シャルリー紙は風刺画家ら12人が犠牲となった銃撃事件後、初めて発行する最新号の表紙を12日に公開。同紙への連帯の象徴となった「私はシャルリー」の標語をムハンマドに持たせ、「すべては許される」との見出しをつけた。

ムハンマドのほおには涙が流れている。14日の発売を前に仏紙リベラシオンなどが絵柄を掲載し、これがインターネットのソーシャルメディアなどで広がった。

イスラム教ではもともと偶像崇拝が禁止され、ムハンマドの肖像を描くこと自体がタブー視されている。しかし同紙は、これまでもムハンマドを皮肉るような風刺画を繰り返し掲載してきた。

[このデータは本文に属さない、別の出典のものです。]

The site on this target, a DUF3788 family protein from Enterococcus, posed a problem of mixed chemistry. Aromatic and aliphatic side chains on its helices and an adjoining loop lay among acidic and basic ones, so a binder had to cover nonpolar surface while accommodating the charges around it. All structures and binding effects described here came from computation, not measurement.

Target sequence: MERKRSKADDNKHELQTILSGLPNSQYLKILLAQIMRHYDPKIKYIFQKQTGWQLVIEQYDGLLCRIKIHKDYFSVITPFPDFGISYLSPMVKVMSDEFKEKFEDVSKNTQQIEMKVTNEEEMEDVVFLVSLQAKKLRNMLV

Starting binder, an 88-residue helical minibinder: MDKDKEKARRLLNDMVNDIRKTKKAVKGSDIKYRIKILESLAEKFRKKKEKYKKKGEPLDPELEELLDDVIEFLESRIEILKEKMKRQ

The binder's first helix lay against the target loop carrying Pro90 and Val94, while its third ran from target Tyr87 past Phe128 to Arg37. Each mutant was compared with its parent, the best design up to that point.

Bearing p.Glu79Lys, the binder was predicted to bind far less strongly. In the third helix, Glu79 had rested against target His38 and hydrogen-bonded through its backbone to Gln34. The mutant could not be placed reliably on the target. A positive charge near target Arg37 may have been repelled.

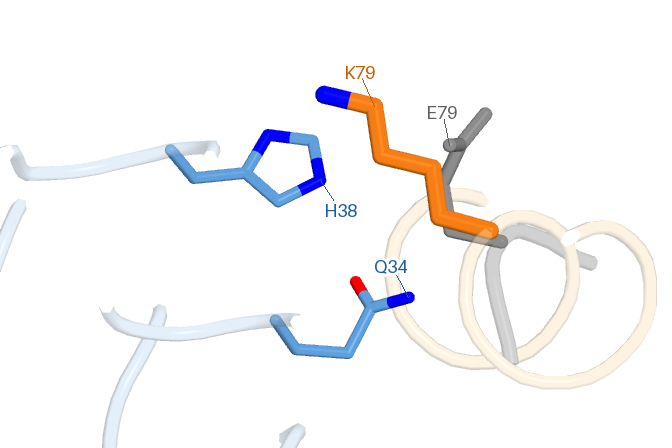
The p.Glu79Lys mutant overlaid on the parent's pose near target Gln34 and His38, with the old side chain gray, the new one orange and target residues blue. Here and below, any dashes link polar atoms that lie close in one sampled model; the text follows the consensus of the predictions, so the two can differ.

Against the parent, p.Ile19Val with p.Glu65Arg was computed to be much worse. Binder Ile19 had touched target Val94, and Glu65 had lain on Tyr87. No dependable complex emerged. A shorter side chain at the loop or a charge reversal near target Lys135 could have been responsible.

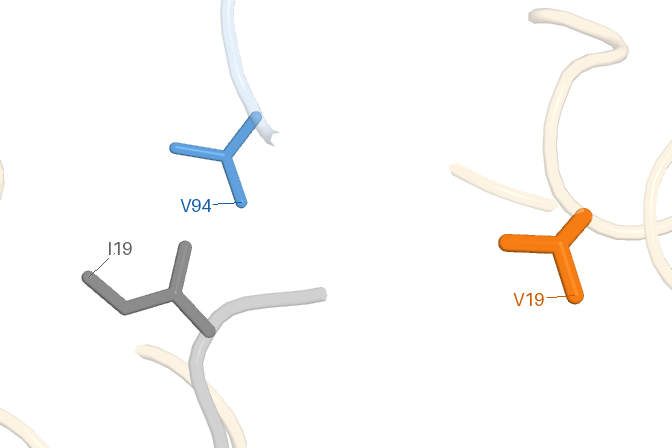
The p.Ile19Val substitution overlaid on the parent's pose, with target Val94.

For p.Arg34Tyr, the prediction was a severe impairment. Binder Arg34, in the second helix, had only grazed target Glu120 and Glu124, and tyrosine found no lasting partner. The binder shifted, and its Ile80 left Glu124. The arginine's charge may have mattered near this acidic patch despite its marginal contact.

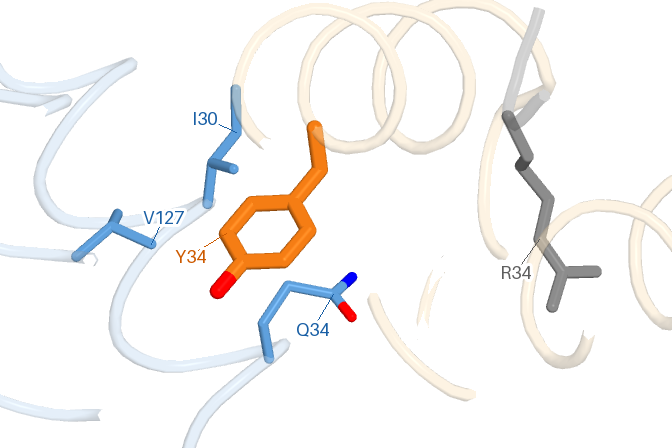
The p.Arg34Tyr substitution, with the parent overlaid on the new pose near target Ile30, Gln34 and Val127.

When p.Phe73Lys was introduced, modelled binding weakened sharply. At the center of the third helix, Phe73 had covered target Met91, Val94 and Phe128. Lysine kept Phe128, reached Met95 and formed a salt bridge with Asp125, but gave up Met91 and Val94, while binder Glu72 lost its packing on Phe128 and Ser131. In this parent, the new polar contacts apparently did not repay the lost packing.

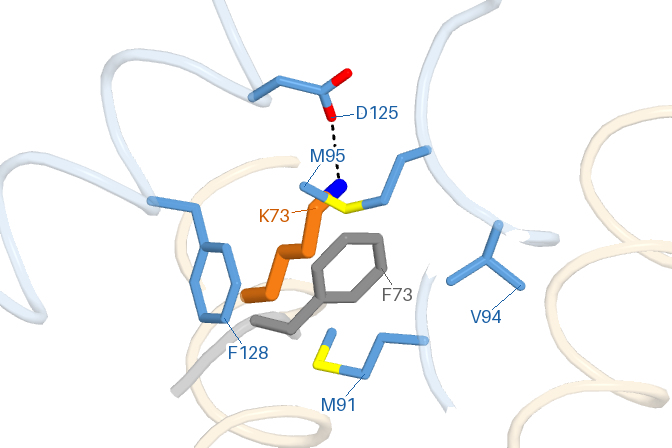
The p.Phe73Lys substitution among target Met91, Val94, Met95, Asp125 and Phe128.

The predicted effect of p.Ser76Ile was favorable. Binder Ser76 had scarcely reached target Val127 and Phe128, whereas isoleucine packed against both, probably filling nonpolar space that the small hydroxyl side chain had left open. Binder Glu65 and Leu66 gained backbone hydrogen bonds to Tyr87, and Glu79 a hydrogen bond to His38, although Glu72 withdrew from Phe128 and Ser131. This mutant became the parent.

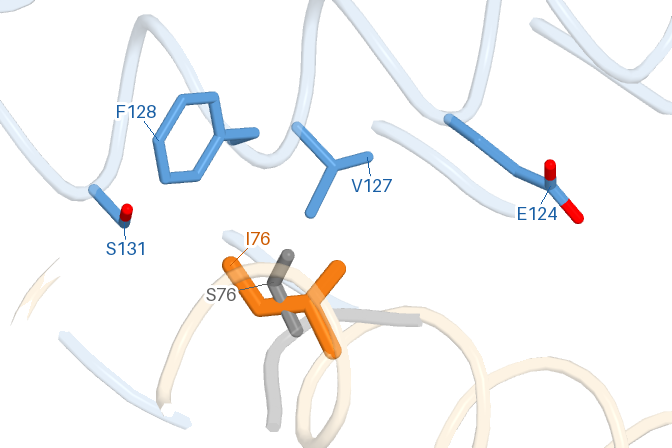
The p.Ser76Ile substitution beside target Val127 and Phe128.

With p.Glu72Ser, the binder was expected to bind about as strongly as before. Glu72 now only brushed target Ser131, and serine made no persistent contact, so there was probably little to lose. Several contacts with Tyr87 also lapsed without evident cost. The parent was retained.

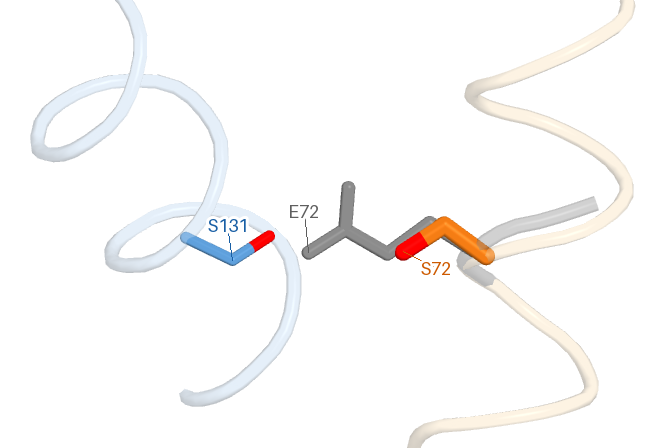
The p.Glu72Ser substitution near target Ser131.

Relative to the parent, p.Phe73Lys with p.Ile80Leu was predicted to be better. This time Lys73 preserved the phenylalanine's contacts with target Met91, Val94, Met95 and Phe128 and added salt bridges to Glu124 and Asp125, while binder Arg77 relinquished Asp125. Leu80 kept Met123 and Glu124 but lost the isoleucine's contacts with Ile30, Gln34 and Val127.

最新号の表紙について、米ホフストラ大学でイスラム思想を研究するフセイン・ラシド教授は「私の第一印象としては、事件に対するほぼ完璧な反応」と一定の評価を示した。「言論の自由を行使してムハンマドの肖像を描くという行動は譲らず、同時に融和的で謙虚なメッセージを伝えている。フランスのイスラム社会に向かっている怒りを鎮める効果がありそうだ」という。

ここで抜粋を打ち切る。